Like most cloud service providers, however, IBM enables customers to deploy their own serverless computing framework or employ a managed service. Knative middleware is important because there are over 35 different types of serverless computing frameworks, says Jason McGee, vice president and CTO for the IBM Cloud.
“It’s very fragmented,” says McGee.
In fact, McGee contends that as cloud computing becomes more varied and complex, more organizations will conclude that it’s simpler to rely on managed services providers to manage all the underlying cloud infrastructure on their behalf.
That increased level of diversity is why Pivotal is also throwing its support behind Knative, says James Watters, senior vice president of strategy for Pivotal. Project riff, an open source initiative to add tooling to Knative middleware, is at the core of a Pivotal Function Service (PFS) that can be deployed in a cloud or in an on-premises IT environment running an instance of Kubernetes container orchestration software.

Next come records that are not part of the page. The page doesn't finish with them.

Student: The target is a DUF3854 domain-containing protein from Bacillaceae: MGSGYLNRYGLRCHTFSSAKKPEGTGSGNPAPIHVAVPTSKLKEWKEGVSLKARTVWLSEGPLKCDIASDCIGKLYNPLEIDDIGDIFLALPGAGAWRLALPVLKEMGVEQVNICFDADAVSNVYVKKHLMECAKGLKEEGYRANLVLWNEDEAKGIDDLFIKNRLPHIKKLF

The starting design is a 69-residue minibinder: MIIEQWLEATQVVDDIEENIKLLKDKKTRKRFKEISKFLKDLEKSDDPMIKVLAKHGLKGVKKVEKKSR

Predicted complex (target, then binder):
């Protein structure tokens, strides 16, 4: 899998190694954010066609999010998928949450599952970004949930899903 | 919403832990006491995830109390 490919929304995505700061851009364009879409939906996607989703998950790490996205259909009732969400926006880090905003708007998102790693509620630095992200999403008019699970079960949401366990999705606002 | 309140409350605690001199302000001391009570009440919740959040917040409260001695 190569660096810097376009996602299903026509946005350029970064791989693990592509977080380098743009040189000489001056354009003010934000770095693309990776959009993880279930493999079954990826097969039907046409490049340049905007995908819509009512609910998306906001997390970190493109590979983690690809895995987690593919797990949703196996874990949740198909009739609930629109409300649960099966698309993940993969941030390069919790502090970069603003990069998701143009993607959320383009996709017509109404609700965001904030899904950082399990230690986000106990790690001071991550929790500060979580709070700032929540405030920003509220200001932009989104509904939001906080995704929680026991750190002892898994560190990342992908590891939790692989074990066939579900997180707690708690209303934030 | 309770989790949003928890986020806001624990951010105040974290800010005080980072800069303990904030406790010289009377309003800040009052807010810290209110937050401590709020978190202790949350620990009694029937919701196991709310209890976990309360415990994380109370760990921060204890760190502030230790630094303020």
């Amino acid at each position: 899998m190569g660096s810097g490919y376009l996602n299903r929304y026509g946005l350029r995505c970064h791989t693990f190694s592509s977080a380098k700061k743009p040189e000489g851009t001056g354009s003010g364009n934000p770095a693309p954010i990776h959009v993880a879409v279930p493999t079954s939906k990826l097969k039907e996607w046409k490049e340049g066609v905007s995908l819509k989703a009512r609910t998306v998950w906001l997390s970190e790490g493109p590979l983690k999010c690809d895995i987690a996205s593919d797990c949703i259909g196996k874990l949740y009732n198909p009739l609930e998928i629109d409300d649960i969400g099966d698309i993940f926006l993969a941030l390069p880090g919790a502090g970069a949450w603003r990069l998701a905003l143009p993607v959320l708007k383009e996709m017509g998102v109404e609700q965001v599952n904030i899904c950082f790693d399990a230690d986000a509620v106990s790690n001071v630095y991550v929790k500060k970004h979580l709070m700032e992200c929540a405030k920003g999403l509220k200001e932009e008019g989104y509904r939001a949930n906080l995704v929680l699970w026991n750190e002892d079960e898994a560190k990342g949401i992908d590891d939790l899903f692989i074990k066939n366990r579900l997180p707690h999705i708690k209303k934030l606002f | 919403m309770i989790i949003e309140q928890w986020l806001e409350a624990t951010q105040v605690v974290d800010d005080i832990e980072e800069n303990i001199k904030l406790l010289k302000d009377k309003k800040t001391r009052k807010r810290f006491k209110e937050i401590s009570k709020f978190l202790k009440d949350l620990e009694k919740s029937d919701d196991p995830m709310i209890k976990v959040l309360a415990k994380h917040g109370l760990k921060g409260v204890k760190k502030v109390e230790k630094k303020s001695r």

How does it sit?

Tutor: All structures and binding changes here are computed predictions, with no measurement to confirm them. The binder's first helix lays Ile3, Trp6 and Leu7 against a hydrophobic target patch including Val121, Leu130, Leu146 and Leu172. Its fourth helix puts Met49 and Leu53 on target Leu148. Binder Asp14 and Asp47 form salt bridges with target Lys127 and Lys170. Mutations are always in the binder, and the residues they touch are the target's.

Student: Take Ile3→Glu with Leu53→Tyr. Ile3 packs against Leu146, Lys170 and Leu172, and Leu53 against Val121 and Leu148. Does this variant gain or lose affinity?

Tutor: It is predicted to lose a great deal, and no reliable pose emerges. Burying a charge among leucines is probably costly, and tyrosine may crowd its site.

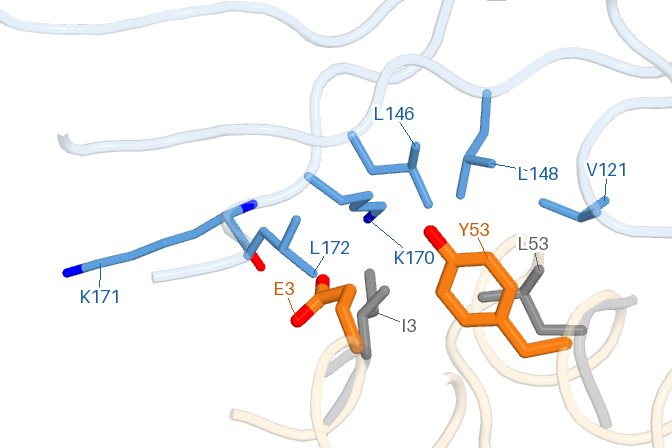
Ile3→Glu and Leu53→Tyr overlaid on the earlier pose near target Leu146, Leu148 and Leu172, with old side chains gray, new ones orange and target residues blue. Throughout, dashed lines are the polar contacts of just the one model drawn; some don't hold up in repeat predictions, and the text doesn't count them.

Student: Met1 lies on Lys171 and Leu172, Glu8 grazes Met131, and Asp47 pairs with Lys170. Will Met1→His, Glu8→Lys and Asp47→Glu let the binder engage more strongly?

Pivotal expects to see IT organizations embrace both microservices-based applications based on Kubernetes and serverless computing frameworks alongside existing platform-as-a-service (PaaS) environments running 12-factor applications, says Watters.
“IT organizations are going to be pragmatic,” says Watters.
But not everyone necessarily agrees that Knative is the best way to achieve that pragmatism. Because of concerns about needing to compete with AWS, vendors are rushing to embrace Knative middleware developed by Google with not enough input from the rest of the open source community, cautions Alex Ellis, a senior staff engineer at VMware who is the author of OpenFaaS, a framework for building serverless computing functions using Docker containers running on Kubernetes clusters. Serverless interoperability goals can be achieved at a much lower level, says Ellis. In fact, Ellis worries that Google is exerting too much influence over conference agenda in the Kubernetes community to advance offering such as Knative and Istio, an instance of a services mesh for integrating microservices.
“Google is trying to exercise a lot of influence through marketing,” says Ellis.
It may be a while before a handful of serverless computing frameworks finally emerge as de facto standards. But the one thing that is clear is that serverless computing frameworks are emerging as critical aspects of any cloud computing strategy. The challenge now is how best to take advantage of any of those frameworks without waking up one day to discover the IT organization either bet on the wrong framework with no way out, or worse yet, is dependent on a proprietary framework that makes the IT organization wholly dependent on a single cloud service provider.